Last month, the SNP gathered for its Independence Convention in Dundee.

First Minister Humza Yousaf set out his pitch to members, with the final policy to be agreed at conference in autumn.

Yousaf told delegates that securing an agreement to hold a second referendum on independence was “plan A” but the next best option would be to contest the next general election with a manifesto pledge of: “Vote SNP for Scotland to become an independent nation.”

“If the SNP does win this election then the people will have spoken. We will seek negotiations with the UK Government on how we give democratic effect to Scotland becoming an independent nation,” Yousaf added.

But speaking to Holyrood editor Mandy Rhodes before the conference in Dundee, Wishart said that while he supported using “every election as a referendum”, he was not convinced it would have its intended effect.

He said: “We would need 50 per cent plus one of all that vote. Would the UK accept it? Probably not.

“But we are not responsible for how the UK responds to these situations and what we will have done is demonstrate to the UK and the world that Scotland has decided to be an independent nation and whether that elicits some sort of positive response from the UK, I don’t know, but they might actually go ‘oh, alright, you’ve done it’, and it will move things forward.”

The politician, who has been an MP since 2001, also said there was a “chance” Scotland could be independent “in the next five years” but the “easy route” to doing that has “all but been closed down”.

Wishart also spoke about working with former SNP leader Alex Salmond, who he described as “one of the smartest people you’d ever meet in politics”.

Salmond left the SNP following allegations – of which he was ultimately cleared after a trial – of sexual assault.

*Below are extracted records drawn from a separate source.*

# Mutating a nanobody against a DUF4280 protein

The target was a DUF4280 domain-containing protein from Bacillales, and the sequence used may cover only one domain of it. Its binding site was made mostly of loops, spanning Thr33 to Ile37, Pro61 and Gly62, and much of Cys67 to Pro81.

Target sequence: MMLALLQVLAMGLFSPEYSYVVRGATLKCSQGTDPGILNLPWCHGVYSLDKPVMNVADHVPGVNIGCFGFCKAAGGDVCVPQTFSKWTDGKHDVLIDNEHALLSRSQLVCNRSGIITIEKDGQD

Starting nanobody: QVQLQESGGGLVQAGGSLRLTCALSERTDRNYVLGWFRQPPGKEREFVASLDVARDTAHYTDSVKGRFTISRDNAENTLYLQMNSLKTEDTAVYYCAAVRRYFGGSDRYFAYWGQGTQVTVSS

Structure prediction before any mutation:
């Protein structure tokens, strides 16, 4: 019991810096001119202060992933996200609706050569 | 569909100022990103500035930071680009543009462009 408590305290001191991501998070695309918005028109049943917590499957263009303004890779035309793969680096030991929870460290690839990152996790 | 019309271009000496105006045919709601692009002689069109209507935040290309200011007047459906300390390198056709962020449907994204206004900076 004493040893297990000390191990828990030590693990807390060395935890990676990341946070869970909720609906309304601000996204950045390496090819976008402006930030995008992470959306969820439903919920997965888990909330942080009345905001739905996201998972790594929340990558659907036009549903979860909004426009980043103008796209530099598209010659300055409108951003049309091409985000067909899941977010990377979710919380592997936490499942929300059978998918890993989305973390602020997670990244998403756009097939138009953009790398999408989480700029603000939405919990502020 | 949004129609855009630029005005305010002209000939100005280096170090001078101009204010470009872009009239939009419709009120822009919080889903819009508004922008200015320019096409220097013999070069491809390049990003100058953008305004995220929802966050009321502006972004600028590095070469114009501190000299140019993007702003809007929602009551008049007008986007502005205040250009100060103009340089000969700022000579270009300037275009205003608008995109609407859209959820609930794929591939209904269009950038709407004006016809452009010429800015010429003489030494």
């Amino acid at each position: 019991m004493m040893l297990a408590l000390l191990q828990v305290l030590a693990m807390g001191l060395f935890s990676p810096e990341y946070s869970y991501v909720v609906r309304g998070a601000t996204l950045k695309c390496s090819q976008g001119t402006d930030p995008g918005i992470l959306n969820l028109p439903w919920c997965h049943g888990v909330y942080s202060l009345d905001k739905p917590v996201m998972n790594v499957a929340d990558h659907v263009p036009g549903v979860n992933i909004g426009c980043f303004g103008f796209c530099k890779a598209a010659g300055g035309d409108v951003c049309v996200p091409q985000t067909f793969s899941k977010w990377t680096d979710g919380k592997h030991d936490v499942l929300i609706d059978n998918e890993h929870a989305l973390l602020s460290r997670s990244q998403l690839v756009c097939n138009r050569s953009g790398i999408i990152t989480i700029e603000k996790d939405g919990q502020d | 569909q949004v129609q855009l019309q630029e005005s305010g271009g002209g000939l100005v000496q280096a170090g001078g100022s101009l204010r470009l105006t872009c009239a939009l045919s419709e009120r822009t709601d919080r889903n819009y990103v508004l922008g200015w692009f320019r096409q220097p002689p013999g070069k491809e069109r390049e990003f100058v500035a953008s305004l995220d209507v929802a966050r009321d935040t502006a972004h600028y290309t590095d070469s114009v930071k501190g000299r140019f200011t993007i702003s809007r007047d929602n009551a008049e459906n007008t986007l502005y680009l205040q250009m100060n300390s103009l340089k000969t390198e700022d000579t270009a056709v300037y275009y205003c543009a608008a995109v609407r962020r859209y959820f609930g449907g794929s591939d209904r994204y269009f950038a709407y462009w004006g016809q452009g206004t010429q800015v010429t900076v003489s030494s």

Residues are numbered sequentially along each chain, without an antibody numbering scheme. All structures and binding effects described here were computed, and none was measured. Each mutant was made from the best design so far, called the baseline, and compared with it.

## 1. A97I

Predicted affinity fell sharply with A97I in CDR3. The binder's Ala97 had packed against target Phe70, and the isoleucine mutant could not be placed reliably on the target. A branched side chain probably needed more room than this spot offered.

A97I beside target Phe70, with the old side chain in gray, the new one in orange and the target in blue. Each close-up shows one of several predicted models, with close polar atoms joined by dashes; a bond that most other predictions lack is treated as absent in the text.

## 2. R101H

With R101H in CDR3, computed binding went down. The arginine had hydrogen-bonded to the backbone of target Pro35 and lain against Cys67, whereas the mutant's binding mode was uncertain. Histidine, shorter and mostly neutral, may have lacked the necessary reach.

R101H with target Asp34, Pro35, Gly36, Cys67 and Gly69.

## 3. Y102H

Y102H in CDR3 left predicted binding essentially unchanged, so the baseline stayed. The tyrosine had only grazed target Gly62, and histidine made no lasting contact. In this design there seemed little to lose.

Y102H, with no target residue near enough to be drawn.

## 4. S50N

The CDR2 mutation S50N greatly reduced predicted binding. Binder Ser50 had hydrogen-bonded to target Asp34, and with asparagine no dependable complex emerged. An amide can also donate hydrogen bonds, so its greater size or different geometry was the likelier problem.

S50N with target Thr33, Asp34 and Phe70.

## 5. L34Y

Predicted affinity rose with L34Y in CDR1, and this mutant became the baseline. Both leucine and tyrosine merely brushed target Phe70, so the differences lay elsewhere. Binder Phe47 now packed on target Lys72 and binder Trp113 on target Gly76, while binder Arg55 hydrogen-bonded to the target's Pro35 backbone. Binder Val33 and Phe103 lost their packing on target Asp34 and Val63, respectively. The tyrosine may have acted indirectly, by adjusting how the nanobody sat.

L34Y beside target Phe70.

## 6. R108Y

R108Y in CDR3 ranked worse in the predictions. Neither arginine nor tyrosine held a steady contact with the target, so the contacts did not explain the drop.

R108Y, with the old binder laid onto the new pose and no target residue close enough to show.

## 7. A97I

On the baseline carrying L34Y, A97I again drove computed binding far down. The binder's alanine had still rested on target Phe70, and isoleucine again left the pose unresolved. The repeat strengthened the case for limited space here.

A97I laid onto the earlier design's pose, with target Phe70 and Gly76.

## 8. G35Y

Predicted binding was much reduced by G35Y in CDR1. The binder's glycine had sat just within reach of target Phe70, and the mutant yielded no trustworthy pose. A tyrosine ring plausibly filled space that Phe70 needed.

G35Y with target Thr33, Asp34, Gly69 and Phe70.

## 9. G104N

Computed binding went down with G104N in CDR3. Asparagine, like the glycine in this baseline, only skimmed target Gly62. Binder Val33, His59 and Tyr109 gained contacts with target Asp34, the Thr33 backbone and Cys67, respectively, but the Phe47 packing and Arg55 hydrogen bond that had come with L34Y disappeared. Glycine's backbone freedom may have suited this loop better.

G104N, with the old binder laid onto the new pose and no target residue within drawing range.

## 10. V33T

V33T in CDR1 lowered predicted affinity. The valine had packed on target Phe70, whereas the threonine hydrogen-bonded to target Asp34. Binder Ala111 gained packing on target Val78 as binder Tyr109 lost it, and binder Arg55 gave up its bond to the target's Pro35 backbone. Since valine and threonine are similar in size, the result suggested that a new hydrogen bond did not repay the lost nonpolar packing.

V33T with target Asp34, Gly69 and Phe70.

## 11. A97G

Wishart said he was “disappointed” by what happened to his former colleague and that relationships between Salmond and the SNP were too “flawed and broken” to go back.

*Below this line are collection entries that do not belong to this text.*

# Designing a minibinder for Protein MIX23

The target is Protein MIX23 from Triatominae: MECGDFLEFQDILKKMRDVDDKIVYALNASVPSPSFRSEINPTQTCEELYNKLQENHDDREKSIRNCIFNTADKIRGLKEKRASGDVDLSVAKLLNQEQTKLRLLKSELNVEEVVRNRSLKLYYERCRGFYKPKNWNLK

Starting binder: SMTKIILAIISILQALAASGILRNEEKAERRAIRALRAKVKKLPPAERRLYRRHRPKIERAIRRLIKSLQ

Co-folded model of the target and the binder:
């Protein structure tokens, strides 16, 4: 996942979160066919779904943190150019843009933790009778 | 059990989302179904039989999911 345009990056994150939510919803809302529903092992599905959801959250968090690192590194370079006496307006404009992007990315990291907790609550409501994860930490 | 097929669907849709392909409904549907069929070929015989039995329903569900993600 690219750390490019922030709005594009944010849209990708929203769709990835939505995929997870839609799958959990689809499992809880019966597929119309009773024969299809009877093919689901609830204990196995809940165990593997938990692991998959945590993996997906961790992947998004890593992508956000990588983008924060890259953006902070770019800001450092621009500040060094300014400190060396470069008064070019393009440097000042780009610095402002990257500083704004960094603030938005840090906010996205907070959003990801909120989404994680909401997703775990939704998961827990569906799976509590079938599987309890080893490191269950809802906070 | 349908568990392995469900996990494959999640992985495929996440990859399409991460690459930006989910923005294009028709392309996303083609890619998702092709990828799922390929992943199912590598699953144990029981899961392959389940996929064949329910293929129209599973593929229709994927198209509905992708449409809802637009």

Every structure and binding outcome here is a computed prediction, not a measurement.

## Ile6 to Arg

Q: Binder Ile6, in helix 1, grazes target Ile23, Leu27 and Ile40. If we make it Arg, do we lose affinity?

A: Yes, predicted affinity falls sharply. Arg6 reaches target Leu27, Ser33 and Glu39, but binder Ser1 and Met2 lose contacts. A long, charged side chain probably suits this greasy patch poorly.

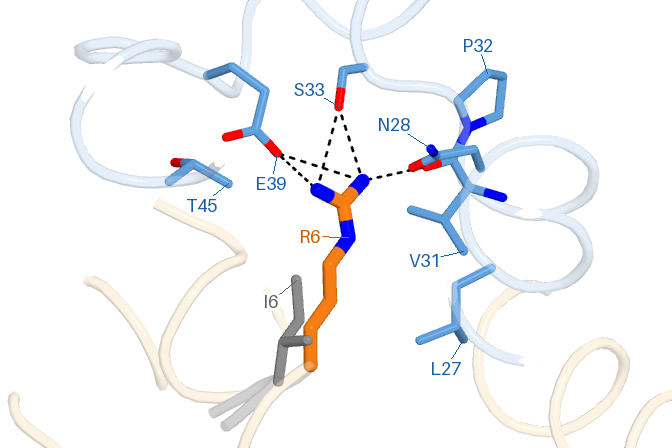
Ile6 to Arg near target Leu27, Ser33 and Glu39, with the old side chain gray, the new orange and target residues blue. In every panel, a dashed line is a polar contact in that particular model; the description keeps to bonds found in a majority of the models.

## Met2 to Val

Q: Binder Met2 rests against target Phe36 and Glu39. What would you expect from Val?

He said: “I always thought there was a way back for Alex, you know, but I think it would have had to have started with assuming responsibility for some of the things that he had said and done. But he’s never been prepared to do that.

He continued: “The moment for any sort of healing between Alex and the party is past now. I don’t really think there’s room for that anymore. I don’t think there’s any opportunity to do that.

“I think there was a point in the early days of all this where that was maybe possible and that conversation could have been had, but I don’t think that exists anymore. Too much has been said and done. And relationships have been so flawed and broken.”